## EXERCISE INSTRUCTIONS
Pull every line with "appears" from the data below and copy it.

-- Opening Marker --

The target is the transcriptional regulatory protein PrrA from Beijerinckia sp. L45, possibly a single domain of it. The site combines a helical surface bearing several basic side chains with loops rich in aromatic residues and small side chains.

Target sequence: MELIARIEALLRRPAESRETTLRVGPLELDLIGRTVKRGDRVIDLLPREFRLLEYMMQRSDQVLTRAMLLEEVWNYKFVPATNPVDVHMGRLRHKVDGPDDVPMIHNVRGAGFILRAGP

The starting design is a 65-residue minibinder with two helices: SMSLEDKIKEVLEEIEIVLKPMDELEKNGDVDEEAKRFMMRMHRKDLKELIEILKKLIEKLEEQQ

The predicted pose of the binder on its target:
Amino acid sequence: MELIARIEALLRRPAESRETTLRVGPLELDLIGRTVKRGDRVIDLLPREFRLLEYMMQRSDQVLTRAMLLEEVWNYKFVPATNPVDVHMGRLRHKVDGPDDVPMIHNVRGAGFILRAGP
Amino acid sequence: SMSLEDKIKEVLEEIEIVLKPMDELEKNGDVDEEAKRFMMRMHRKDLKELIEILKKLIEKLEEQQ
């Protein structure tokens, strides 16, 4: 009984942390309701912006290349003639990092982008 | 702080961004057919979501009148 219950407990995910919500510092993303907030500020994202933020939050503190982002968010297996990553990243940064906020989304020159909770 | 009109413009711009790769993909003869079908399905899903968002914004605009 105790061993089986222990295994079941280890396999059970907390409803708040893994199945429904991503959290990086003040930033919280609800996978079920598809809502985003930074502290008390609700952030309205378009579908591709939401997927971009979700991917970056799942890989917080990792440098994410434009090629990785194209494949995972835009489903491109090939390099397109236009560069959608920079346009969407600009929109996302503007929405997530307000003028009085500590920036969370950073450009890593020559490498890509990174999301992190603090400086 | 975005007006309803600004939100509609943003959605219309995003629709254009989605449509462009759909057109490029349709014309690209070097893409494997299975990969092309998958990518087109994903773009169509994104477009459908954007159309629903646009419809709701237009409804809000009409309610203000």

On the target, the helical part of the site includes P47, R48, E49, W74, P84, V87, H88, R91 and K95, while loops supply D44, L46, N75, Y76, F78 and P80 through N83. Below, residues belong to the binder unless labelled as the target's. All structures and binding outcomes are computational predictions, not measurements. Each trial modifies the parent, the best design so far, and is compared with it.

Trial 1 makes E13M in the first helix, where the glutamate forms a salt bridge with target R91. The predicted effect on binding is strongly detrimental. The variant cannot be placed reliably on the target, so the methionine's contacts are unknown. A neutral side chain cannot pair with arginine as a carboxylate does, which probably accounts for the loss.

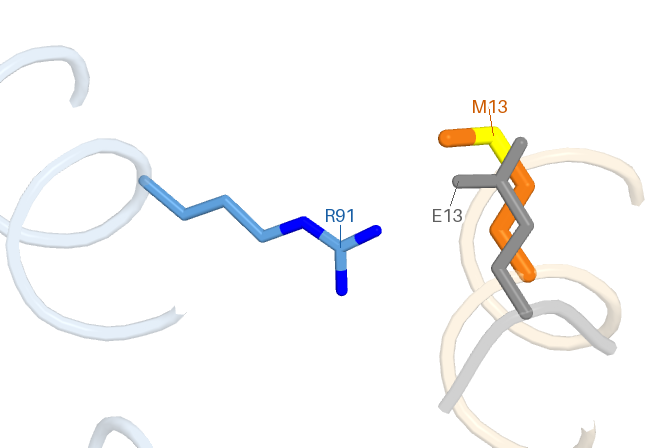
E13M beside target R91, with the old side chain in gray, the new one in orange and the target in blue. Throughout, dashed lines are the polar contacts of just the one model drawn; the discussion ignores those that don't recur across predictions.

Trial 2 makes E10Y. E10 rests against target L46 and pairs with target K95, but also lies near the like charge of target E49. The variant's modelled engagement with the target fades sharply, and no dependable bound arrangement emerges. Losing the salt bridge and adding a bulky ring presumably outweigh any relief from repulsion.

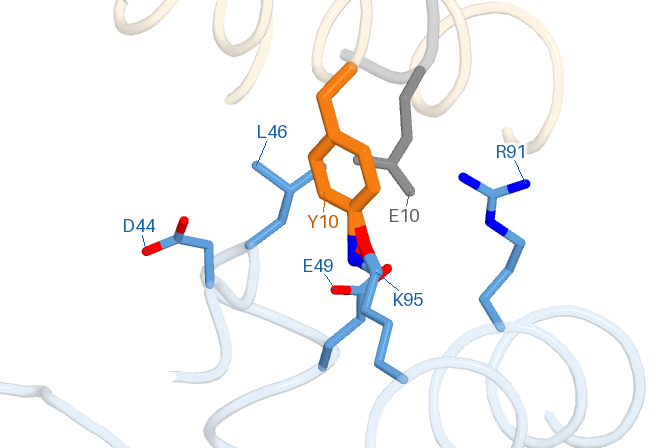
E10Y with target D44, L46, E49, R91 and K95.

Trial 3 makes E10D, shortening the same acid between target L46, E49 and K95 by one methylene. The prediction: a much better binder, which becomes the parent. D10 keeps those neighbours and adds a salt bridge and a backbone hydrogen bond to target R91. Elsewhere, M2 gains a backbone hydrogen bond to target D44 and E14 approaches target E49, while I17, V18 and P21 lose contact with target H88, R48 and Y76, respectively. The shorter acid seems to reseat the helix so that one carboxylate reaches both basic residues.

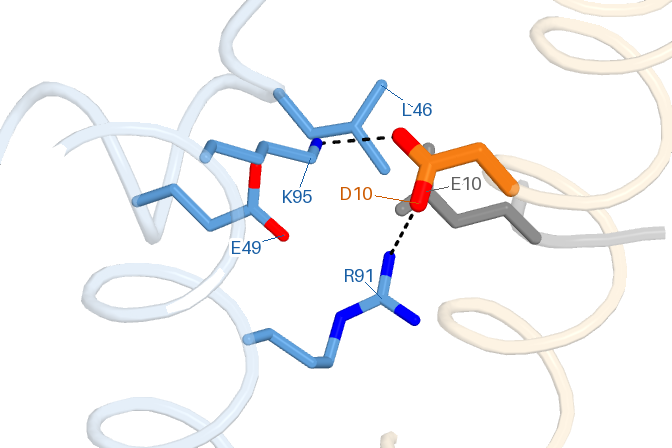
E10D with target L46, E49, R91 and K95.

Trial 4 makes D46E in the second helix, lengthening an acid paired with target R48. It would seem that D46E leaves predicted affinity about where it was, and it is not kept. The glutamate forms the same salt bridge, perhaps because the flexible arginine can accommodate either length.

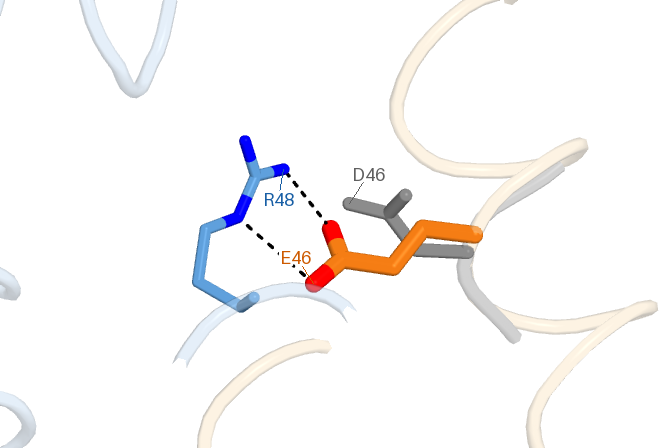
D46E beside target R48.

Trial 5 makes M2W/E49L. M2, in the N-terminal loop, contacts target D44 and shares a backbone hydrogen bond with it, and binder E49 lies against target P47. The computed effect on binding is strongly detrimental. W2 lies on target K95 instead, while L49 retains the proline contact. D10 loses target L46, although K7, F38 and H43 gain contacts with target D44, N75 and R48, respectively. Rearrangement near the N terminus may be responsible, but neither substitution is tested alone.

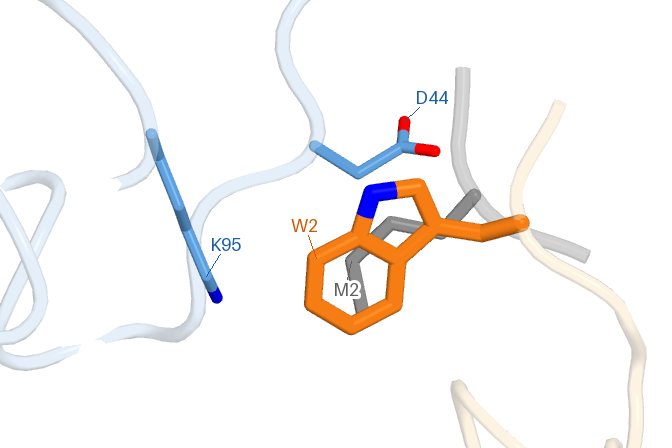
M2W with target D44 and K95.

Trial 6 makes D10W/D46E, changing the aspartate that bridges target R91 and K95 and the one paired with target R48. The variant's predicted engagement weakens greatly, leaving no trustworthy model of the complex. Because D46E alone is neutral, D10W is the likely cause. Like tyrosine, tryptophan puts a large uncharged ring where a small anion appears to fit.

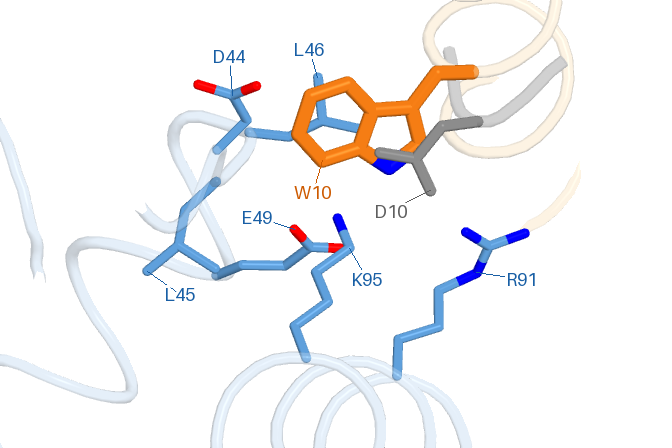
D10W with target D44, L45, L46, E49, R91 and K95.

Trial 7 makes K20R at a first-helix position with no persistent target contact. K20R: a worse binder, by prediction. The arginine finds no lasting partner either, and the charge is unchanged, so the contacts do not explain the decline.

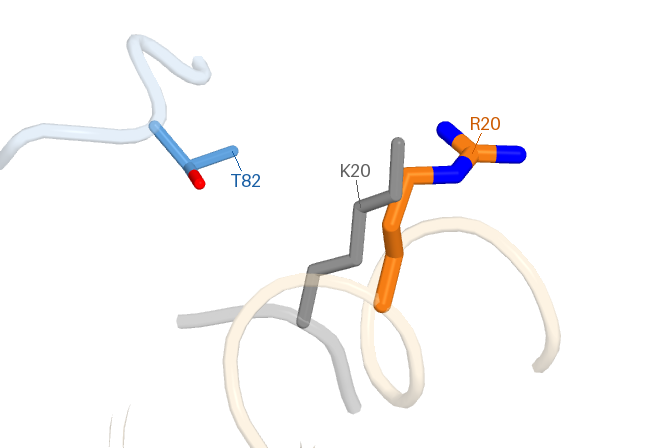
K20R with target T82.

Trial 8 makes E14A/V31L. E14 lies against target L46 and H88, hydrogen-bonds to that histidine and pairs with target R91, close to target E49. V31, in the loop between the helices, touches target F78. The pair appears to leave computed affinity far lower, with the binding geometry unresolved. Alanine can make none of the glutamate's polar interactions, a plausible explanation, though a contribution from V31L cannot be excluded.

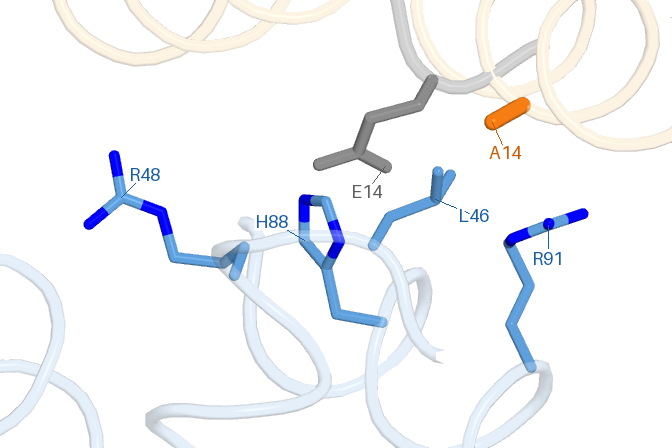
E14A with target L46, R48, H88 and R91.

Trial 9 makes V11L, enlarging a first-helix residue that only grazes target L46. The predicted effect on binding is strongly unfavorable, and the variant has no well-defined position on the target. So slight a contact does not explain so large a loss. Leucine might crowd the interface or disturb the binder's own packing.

-- Closing Marker --

## THE COMPLETED TASK
Trial 6 makes D10W/D46E, changing the aspartate that bridges target R91 and K95 and the one paired with target R48. The variant's predicted engagement weakens greatly, leaving no trustworthy model of the complex. Because D46E alone is neutral, D10W is the likely cause. Like tyrosine, tryptophan puts a large uncharged ring where a small anion appears to fit.
Trial 8 makes E14A/V31L. E14 lies against target L46 and H88, hydrogen-bonds to that histidine and pairs with target R91, close to target E49. V31, in the loop between the helices, touches target F78. The pair appears to leave computed affinity far lower, with the binding geometry unresolved. Alanine can make none of the glutamate's polar interactions, a plausible explanation, though a contribution from V31L cannot be excluded.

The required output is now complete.